ITV1 are very much ITV1 with their poor schedule. All Star Mr & Mrs Christmas Special, where Pip Schofield gets paid more than Fern Britton, Poirot (actually a good alternative to The Royle Family, did it not also clash with Gavin & Stacey), Gladiator (though it may be a good film, it's nearly a decade old; whatever happened to great movie premieres on the channel? Has the fiscal situation on TV's worst channel really become so bad?), and finally the piss-poor One Million Years BC. Channel 4 have a documentary at 7.45pm, Katie: My Beautiful Face, about the former model and TV presenter who delivered this year's alternative Xmas message, which follows the programme. Grey Gardens follows, then a repeat of Lee Evans: Big - Live at the O2, then loads of early morning rubbish. Five has Gadget Show: Gadget of the Decade, The Abba Years, Mamma Mia!: Where Did It All Go Right, Abba The Movie and loads more early morning rubbish. Let's just recap. Five have devoted most of their night to fucking Abba, "the Beatles of shit" as I read someone calling them the other day.
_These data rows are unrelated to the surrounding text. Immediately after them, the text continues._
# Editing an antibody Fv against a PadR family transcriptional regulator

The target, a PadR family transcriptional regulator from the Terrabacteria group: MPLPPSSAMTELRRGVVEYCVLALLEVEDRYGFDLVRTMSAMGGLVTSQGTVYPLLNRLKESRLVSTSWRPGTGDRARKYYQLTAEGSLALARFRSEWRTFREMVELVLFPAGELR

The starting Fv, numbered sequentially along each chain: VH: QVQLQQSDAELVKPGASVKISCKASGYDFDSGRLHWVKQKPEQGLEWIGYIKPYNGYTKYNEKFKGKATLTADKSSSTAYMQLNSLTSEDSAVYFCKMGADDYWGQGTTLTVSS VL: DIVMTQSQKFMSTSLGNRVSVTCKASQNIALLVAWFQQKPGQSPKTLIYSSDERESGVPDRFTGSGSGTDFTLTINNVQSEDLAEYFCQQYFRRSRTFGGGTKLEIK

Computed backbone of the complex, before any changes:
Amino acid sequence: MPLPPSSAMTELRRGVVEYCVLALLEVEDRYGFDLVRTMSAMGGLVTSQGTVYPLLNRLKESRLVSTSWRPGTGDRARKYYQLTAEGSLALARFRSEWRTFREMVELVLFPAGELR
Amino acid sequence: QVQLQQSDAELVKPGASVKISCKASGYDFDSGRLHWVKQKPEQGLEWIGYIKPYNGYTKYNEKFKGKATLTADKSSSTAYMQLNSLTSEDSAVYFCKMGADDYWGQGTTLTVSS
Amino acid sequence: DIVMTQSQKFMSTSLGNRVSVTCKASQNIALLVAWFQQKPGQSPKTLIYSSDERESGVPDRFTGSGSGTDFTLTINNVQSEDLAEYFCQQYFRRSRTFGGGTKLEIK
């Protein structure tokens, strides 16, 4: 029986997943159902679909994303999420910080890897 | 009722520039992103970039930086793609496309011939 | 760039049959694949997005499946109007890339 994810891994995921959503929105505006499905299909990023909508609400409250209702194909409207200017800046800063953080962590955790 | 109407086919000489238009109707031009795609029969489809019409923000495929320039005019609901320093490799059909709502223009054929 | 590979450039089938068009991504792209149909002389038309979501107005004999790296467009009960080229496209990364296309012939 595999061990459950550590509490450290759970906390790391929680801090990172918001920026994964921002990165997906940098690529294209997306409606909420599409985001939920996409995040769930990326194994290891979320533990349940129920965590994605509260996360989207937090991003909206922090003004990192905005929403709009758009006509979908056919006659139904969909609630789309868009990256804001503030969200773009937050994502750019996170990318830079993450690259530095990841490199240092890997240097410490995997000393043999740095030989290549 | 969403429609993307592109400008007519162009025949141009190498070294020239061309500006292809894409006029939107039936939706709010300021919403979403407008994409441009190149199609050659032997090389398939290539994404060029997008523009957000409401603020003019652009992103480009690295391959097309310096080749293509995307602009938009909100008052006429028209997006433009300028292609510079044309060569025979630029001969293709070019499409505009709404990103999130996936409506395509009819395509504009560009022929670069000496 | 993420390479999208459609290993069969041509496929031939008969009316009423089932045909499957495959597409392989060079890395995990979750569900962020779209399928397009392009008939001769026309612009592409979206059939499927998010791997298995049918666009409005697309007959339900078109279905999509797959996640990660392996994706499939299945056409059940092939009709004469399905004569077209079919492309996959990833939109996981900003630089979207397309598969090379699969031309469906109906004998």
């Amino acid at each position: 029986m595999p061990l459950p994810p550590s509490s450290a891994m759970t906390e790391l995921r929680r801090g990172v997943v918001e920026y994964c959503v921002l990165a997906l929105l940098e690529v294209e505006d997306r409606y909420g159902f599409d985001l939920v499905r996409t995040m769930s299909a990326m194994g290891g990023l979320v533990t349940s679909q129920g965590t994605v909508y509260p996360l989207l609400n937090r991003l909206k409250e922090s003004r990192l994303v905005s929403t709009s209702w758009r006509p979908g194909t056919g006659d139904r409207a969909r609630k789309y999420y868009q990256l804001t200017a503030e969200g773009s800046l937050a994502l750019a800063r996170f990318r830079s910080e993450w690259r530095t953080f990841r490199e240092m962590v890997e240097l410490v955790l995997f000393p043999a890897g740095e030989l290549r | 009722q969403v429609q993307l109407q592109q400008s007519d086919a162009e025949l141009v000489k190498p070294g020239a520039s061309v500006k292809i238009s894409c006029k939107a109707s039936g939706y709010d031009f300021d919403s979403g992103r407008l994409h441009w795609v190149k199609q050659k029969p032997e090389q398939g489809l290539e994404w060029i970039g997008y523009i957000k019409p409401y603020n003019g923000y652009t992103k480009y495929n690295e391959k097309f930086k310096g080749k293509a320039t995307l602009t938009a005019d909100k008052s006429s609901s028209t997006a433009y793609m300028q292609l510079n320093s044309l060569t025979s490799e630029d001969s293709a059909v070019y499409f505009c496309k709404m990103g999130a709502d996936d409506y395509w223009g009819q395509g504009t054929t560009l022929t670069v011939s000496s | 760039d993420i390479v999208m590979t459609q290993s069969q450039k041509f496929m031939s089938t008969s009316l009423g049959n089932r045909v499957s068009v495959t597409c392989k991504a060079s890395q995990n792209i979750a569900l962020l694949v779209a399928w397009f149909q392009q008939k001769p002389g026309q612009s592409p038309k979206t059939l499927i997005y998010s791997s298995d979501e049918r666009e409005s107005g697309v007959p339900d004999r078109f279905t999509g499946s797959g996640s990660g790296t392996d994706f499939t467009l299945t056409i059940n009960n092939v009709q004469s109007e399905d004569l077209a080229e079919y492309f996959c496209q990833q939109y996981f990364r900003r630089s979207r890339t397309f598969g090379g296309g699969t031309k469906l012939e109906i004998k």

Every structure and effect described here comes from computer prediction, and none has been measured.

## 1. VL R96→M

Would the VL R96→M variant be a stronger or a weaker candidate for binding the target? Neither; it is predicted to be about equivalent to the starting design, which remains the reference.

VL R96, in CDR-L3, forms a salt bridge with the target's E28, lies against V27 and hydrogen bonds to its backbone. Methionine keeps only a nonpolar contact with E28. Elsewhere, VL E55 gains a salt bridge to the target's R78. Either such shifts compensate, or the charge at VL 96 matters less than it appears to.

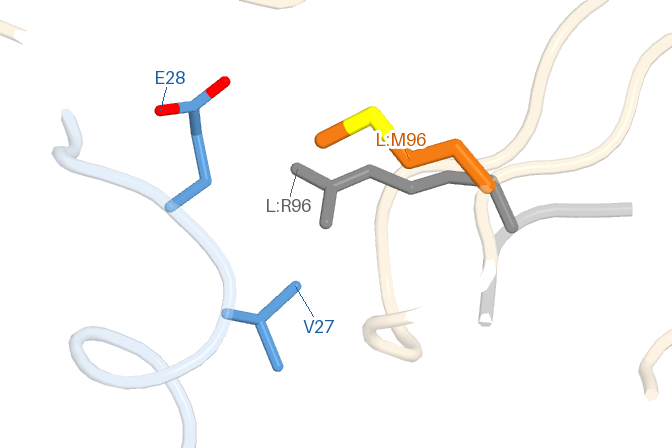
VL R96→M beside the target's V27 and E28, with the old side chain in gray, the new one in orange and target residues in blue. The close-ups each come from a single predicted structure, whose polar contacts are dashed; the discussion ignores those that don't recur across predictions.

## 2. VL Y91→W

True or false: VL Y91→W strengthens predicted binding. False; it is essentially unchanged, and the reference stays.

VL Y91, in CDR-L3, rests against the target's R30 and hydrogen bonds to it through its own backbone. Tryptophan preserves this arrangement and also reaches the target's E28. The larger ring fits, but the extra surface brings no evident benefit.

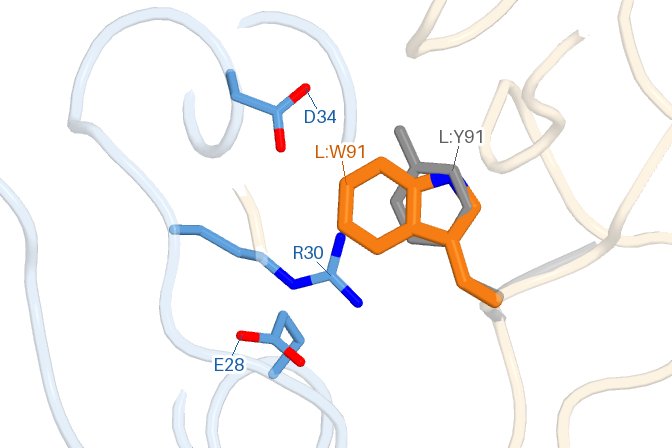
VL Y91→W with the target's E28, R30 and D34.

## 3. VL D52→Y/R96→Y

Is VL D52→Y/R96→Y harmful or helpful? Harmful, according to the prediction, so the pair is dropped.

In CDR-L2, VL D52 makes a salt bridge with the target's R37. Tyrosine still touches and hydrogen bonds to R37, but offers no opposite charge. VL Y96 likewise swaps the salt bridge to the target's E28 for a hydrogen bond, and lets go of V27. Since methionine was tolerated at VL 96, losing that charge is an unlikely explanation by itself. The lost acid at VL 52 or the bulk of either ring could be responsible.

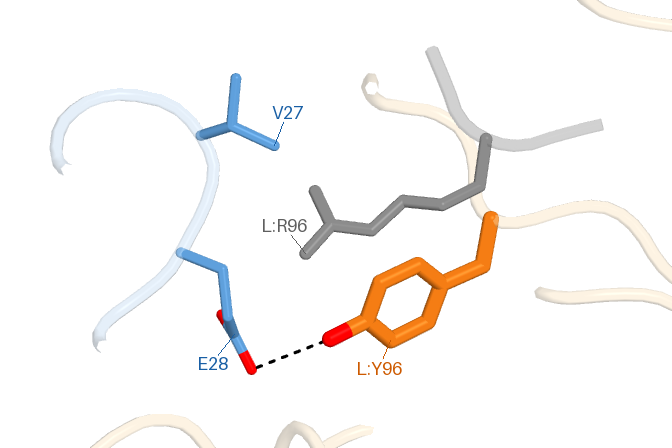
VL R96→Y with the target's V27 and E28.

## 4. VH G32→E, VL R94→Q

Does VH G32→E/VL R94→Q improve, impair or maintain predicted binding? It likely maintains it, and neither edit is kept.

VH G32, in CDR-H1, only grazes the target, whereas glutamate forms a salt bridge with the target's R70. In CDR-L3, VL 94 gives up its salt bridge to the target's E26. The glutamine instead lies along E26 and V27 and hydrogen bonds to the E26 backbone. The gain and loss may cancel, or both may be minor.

There's one thing missing from Xmas Day. The greatest Xmas movie ever. No, scratch that. The greatest movie ever.


This colour version is new; I'm used to seeing it in black and white. Either way, if you've never seen it, buy it on DVD. It's beautiful. There is absolutely nothing wrong with it. Nothing. It's utterly perfect, and James Stewart is excellent. If you do not shed a tear during it, you are heartless, and you will go to hell to be prodded by little daemons with pointy little pitchforks.

So, a mixed bag. Possibly the worst overall schedule I've ever seen for Xmas Day, but with some absolute gems scattered around. It seems the best thing to do is just keep it on BBC1 for most of the day. Tomorrow, I'll finish this emotionally draining experience with telling you the rubbish on digital.

Thanks for reading. I know it's been traumatic for you.